= BRIEF =
In the records below, pick out all lines containing the word "which".

Start of Block

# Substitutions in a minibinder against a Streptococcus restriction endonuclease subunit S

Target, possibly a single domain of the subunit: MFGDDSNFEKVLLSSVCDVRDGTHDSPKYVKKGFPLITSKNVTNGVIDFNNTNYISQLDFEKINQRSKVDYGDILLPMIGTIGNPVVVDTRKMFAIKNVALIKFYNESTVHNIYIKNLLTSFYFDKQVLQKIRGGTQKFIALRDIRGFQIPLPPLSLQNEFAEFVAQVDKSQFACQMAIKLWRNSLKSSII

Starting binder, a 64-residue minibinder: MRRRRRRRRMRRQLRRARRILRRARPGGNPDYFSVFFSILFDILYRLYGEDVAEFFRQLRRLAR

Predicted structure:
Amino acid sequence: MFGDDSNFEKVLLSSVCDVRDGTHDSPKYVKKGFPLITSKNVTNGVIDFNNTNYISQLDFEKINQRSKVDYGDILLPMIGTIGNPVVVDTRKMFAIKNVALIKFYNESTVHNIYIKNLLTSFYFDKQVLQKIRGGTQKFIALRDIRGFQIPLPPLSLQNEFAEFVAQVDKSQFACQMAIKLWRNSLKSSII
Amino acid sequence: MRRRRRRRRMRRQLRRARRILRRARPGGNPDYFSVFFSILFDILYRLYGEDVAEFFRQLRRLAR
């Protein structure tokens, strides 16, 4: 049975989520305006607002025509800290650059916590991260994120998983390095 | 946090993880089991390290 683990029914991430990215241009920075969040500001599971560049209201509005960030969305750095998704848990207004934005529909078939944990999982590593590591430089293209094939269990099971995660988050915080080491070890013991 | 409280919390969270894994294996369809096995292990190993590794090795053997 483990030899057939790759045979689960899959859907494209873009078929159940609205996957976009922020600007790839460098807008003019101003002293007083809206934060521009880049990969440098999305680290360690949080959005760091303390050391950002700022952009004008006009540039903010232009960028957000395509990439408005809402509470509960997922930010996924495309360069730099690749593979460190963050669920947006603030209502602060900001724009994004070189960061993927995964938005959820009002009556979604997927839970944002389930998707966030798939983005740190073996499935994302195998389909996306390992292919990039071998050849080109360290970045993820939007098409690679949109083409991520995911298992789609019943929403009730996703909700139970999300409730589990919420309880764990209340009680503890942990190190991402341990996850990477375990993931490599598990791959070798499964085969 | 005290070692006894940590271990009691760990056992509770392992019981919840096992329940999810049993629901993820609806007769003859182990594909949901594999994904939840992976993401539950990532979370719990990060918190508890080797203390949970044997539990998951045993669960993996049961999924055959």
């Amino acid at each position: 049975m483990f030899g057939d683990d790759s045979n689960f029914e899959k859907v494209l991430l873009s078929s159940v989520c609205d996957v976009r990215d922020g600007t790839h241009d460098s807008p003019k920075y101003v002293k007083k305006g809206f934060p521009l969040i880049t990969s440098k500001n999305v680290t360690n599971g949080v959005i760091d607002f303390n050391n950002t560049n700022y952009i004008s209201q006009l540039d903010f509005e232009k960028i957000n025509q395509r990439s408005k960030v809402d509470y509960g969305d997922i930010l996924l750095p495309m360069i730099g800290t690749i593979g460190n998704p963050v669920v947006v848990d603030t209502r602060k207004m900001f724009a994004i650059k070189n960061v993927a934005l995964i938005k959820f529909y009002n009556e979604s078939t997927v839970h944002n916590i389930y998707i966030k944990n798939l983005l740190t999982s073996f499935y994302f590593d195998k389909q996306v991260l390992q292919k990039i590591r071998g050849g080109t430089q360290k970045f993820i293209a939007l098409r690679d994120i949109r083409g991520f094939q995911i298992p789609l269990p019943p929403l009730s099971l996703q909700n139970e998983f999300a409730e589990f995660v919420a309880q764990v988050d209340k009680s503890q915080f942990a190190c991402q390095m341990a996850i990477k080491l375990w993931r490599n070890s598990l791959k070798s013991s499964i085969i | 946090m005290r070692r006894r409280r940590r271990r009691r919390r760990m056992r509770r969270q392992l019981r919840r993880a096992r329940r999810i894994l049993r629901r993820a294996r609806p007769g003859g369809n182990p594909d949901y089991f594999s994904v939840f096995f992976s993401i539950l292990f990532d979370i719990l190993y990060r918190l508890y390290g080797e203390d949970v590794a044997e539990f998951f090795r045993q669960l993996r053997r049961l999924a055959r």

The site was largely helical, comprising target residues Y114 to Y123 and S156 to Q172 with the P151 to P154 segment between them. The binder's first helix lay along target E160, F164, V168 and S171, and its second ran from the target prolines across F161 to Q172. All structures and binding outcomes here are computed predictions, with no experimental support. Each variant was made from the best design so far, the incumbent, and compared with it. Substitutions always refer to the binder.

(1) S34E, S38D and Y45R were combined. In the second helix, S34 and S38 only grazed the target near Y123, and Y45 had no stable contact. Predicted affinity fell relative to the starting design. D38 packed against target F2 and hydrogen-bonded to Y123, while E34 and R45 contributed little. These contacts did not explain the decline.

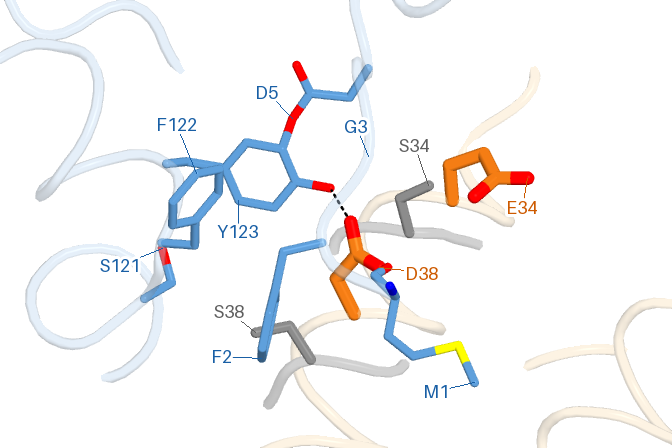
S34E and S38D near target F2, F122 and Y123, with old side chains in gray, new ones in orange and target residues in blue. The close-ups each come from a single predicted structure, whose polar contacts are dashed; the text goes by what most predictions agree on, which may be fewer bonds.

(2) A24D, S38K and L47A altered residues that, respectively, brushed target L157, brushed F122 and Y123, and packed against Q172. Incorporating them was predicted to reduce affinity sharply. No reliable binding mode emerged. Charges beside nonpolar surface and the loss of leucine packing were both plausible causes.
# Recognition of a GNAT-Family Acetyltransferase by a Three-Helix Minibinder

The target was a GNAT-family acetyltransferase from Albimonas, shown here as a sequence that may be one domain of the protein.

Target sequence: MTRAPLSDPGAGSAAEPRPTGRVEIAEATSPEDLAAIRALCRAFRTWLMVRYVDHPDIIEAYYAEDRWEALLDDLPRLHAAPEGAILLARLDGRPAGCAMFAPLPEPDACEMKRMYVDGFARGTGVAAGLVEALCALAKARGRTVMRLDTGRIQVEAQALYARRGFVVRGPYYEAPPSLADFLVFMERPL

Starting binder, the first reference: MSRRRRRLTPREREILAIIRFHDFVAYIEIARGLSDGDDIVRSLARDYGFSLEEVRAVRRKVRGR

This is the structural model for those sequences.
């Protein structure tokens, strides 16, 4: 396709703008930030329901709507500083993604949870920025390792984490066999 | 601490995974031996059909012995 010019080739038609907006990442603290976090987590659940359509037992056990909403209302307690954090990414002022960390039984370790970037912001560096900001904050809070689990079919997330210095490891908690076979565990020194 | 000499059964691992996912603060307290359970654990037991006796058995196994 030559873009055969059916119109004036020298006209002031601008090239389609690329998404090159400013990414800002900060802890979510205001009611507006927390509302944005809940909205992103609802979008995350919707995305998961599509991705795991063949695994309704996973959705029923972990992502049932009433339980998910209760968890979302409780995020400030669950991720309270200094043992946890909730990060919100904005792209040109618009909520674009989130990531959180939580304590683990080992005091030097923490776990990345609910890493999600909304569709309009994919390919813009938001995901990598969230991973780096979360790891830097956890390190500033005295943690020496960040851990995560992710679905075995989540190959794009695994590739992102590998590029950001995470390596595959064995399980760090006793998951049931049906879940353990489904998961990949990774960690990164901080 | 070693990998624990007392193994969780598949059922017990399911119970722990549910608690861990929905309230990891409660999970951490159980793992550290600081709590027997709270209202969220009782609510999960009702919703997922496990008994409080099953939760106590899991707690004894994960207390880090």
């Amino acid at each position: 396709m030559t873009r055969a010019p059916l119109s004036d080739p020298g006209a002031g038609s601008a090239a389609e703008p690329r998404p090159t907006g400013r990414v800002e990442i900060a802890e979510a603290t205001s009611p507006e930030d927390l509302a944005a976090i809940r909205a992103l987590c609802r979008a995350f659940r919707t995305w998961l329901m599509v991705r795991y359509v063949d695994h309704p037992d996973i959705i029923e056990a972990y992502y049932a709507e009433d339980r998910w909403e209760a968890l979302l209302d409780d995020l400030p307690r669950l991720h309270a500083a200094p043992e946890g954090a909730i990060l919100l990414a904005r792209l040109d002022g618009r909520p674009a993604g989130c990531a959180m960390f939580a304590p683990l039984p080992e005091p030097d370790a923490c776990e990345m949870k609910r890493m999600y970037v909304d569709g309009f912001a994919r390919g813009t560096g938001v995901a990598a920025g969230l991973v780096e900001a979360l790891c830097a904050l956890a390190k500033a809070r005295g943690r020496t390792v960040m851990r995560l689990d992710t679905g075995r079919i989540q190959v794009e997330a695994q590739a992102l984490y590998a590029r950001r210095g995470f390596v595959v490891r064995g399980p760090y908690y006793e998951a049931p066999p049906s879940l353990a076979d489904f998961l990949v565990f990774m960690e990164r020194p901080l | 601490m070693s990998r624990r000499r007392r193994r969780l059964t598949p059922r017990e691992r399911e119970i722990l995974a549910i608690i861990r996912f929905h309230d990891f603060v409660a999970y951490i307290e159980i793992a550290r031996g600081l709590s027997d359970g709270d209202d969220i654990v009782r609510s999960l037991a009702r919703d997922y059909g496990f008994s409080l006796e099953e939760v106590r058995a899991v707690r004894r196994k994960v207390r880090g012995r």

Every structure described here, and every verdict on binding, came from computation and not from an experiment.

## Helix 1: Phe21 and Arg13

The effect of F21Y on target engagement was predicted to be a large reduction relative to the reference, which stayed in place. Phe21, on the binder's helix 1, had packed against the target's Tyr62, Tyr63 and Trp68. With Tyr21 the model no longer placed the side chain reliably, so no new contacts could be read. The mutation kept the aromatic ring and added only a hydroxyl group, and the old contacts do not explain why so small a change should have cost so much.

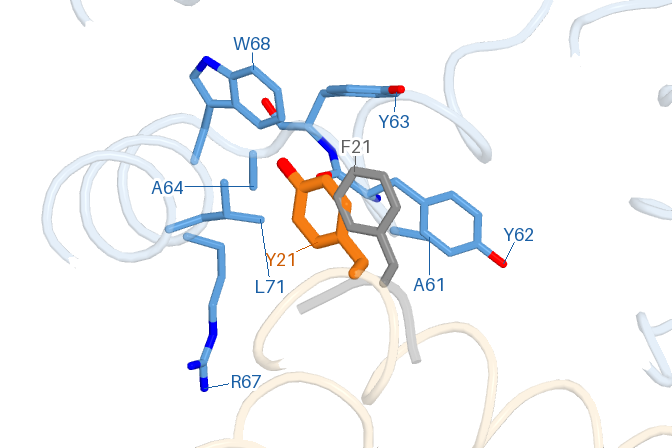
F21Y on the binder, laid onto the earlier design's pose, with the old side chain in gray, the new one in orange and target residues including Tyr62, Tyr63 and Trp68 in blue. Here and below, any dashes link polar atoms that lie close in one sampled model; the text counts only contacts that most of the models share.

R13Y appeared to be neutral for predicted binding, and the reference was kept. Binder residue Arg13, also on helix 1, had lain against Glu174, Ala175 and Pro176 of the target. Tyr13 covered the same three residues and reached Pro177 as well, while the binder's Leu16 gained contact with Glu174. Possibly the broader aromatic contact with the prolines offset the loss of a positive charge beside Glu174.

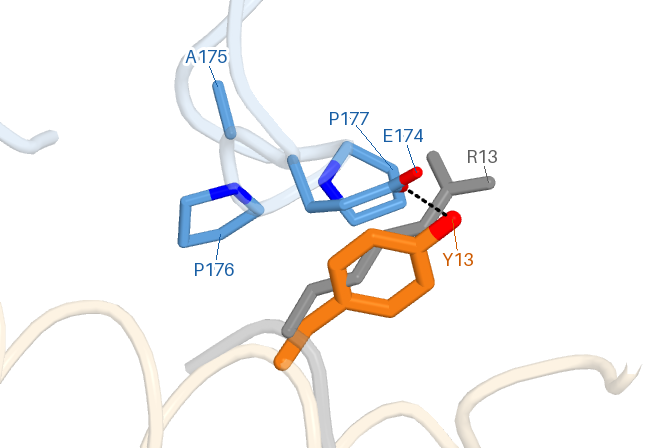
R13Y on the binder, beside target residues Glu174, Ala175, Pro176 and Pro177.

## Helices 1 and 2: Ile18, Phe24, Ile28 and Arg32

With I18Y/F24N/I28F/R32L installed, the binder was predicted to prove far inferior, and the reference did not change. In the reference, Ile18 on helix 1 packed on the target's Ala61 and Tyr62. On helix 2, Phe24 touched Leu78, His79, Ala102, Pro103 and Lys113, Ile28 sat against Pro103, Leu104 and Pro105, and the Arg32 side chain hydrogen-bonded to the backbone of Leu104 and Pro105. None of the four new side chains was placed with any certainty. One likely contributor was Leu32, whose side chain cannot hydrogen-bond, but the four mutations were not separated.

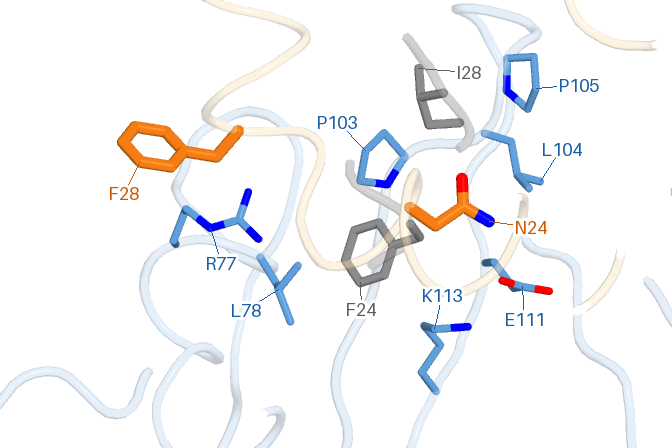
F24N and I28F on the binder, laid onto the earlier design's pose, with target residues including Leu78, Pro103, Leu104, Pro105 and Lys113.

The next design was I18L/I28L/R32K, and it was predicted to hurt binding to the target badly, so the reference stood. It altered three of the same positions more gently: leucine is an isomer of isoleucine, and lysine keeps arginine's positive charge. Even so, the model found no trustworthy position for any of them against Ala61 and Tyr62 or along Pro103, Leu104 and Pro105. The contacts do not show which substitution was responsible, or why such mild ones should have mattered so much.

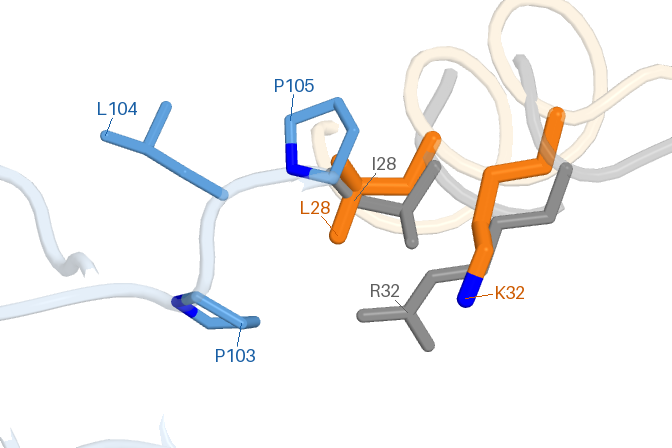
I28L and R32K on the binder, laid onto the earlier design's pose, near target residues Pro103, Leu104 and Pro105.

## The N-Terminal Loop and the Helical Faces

End of Block

= RESPONSE TO THIS EXERCISE =
S34E and S38D near target F2, F122 and Y123, with old side chains in gray, new ones in orange and target residues in blue. The close-ups each come from a single predicted structure, whose polar contacts are dashed; the text goes by what most predictions agree on, which may be fewer bonds.
The effect of F21Y on target engagement was predicted to be a large reduction relative to the reference, which stayed in place. Phe21, on the binder's helix 1, had packed against the target's Tyr62, Tyr63 and Trp68. With Tyr21 the model no longer placed the side chain reliably, so no new contacts could be read. The mutation kept the aromatic ring and added only a hydroxyl group, and the old contacts do not explain why so small a change should have cost so much.
The next design was I18L/I28L/R32K, and it was predicted to hurt binding to the target badly, so the reference stood. It altered three of the same positions more gently: leucine is an isomer of isoleucine, and lysine keeps arginine's positive charge. Even so, the model found no trustworthy position for any of them against Ala61 and Tyr62 or along Pro103, Leu104 and Pro105. The contacts do not show which substitution was responsible, or why such mild ones should have mattered so much.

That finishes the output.